Adoption amongst LSDfi protocols will translate to superior liquidity for swETH which means more participants which then further translates to more volume and liquidity with this cycle continuing in perpetuity.
Swell has already integrated with protocols like Gravita and teased other partnerships with the likes of Lyra which increases its chances of being the preferred collateral for LSDfi.
Being adopted by LSDfi is a win-win scenario for everyone involved. The users get more diversity in product offerings. Lido’s monopoly on the LSD market will continue to get challenged, swETH receives more holders, TVL, and better liquidity. A match made in heaven.

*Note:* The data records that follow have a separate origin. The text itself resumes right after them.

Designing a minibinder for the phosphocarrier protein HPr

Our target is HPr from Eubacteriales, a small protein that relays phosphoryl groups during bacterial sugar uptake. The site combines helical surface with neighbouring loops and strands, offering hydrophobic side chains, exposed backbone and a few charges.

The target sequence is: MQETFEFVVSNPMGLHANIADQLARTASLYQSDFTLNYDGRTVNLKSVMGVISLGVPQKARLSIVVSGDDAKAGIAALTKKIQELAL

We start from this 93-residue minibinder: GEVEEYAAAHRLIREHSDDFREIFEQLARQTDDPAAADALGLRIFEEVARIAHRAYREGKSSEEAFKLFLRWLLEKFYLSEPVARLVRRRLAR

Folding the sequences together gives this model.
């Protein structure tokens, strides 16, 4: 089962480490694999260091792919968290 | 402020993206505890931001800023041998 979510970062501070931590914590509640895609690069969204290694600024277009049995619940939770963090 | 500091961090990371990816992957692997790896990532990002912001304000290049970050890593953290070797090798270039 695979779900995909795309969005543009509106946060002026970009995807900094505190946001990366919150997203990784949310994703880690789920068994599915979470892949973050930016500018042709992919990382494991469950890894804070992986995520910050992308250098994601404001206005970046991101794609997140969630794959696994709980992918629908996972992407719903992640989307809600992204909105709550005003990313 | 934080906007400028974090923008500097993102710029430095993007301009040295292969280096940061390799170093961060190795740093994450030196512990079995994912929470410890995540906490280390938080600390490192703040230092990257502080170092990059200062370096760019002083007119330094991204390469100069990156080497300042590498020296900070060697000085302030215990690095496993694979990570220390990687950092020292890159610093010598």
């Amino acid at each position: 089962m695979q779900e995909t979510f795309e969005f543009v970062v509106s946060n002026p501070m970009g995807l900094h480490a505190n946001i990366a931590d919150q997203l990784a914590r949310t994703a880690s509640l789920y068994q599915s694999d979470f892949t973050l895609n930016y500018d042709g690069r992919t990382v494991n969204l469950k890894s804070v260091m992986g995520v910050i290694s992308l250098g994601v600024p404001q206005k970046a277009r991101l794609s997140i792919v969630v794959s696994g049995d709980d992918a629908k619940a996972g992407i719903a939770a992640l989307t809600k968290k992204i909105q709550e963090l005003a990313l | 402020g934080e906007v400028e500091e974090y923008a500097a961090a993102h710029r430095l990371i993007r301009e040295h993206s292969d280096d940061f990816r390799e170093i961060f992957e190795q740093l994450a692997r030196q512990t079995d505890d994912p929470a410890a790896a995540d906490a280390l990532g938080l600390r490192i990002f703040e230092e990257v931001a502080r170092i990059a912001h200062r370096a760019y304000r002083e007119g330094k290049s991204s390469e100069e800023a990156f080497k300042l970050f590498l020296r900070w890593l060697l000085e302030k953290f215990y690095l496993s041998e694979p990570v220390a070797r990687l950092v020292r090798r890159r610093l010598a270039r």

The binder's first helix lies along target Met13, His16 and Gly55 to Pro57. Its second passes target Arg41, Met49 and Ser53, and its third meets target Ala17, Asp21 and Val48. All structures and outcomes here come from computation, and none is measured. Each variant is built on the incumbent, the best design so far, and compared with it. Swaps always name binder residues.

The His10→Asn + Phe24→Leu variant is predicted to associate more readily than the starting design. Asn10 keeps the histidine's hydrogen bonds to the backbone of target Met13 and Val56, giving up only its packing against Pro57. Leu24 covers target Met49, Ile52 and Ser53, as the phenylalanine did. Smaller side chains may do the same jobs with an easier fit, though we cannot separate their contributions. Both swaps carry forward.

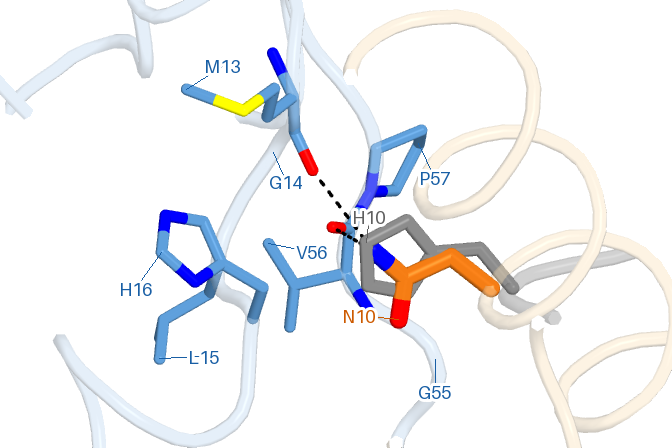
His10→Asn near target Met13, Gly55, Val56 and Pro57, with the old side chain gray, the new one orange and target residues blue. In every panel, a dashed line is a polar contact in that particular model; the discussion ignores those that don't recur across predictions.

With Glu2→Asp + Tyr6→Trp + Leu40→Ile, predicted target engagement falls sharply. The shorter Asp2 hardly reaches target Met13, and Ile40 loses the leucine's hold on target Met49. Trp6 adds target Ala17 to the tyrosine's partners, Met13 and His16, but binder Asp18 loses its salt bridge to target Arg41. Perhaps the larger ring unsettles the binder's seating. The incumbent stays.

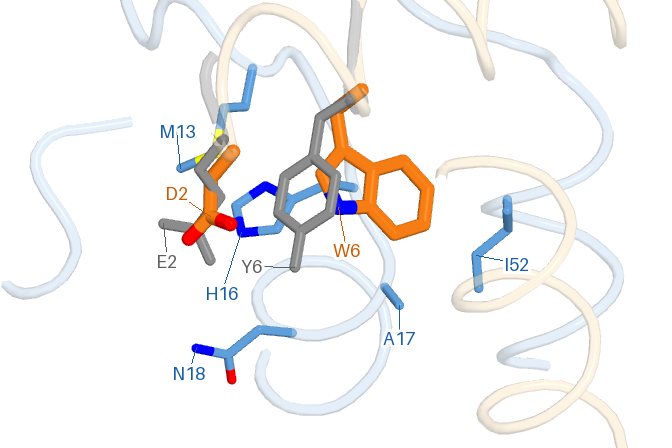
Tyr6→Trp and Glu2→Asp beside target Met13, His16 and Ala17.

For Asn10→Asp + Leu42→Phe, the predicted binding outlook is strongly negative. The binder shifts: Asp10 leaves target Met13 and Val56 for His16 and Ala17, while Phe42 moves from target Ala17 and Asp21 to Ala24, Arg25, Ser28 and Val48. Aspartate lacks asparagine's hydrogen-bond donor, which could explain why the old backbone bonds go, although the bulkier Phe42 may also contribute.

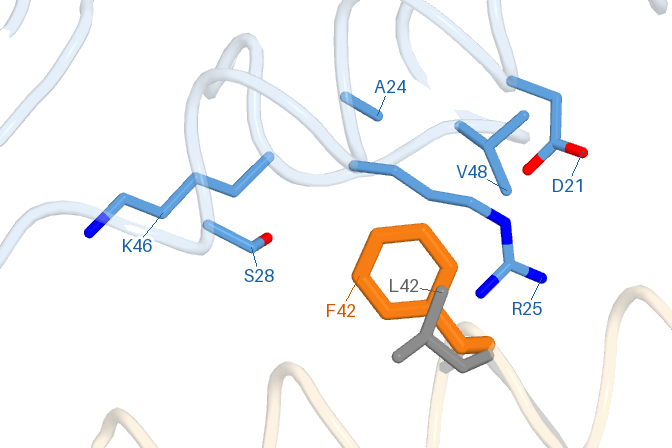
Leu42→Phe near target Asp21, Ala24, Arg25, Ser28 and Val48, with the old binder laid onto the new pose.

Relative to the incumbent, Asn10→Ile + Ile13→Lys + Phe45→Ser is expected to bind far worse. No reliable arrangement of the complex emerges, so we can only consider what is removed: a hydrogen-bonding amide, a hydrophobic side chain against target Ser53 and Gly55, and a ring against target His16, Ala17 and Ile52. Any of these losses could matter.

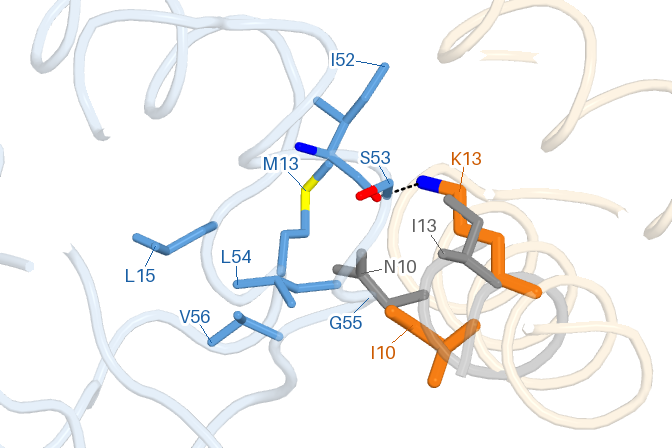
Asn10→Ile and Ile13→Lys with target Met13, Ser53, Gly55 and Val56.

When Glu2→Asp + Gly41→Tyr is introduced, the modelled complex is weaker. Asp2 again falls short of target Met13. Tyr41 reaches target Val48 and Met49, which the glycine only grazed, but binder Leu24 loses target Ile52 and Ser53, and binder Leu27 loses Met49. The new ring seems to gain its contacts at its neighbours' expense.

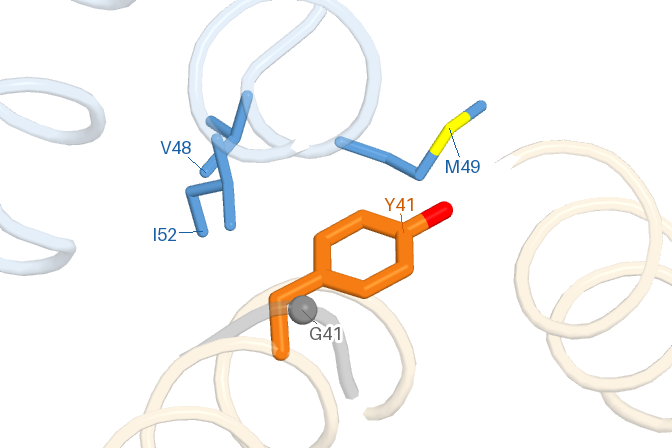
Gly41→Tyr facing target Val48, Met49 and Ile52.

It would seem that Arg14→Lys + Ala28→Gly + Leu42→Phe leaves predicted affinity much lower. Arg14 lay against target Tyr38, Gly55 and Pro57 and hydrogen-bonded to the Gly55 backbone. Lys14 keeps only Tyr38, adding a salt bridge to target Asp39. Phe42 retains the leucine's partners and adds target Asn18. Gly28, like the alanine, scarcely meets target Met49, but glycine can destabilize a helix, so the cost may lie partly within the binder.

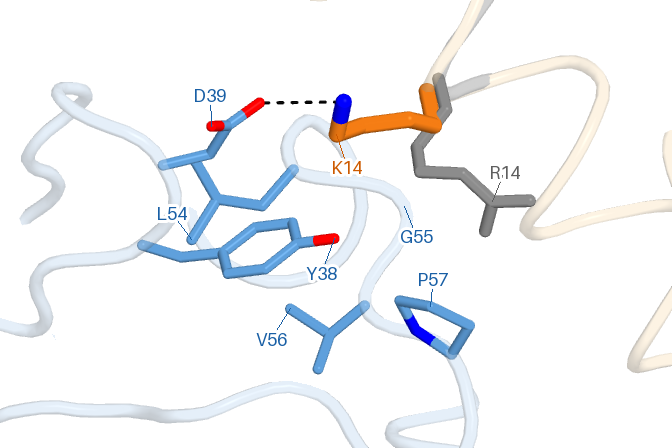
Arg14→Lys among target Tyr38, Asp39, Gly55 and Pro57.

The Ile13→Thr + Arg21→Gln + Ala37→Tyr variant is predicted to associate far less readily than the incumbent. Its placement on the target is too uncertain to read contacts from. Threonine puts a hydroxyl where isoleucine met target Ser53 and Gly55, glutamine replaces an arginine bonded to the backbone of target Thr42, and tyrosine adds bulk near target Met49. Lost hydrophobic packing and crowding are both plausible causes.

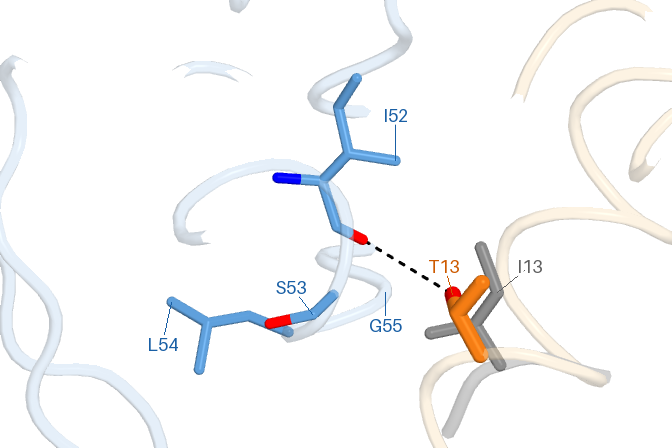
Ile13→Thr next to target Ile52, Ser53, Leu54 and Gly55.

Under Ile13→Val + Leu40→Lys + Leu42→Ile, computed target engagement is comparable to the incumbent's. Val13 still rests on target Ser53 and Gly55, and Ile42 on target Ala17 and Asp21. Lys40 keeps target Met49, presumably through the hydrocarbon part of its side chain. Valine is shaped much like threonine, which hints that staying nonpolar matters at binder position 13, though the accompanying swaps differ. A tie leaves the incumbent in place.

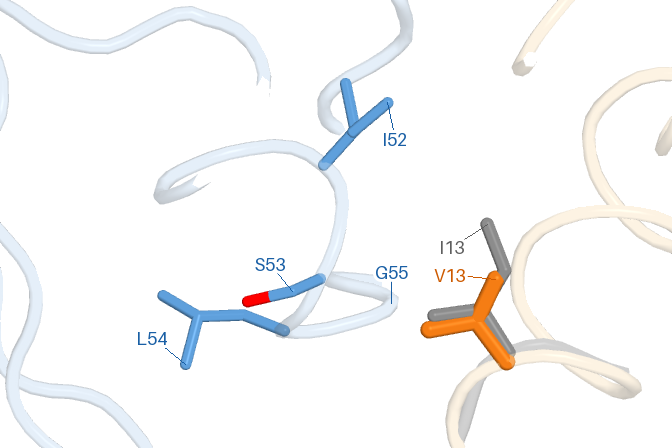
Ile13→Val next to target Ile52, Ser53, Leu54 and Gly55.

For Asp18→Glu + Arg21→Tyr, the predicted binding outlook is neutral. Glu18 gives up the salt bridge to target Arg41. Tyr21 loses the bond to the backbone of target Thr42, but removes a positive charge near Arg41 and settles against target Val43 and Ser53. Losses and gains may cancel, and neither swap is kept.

Okay, let’s pause here & take a breath.
Done? Okay cool.
So let's quickly recap. Swell has been growing rapidly and achieved a lot in a short span of time, it has a very real chance at challenging the top dogs in this sector, and can potentially help grow an entirely new sector.
But of course that’s not enough alpha for you degens right? Don’t worry, we’ll give you the cherry on top.
What’s Coming Up?
The best way to answer this question is, Devs are doing something.
We won’t give you too many details right now since a lot of the details have not been fully fleshed out, once they have been we will get you all the information. But things to keep your eyes peeled for are:
- Permissionless node operators
- More yield opportunities
- CDP integrations
- Other protocol integrations
We’ll keep you posted as we get more details, but just know that Swell has a lot more to come.
Concluding Thoughts
While we are evidently very bullish on Swell, we don’t let our bullishness blind us. Lido really honed in on their first-mover advantage and has been growing at a rapid pace since.
$15B TVL is no joke.
Calling dethroning Lido a tall order is an understatement. They have a reputable brand name and people prefer the familiar and proven experience. This is likely to be the case with newcomers as well. Trying to break through and change user mindset will be difficult.
However, if there ever was a team to do it, it’ll be the Swell team. They have been one of the most innovative in this space and have made the correct moves to not only attract existing DeFi users with their incentives and superior profitability but also to attract non-crypto natives with their simplicity.
Somebody has to challenge Lido’s quasi-monopoly and ensure that we have a healthier and decentralized LSD market, Swell is playing its part. The battle will be long and hard but will be worth keeping your eyes on. Besides, who doesn’t like a good underdog story?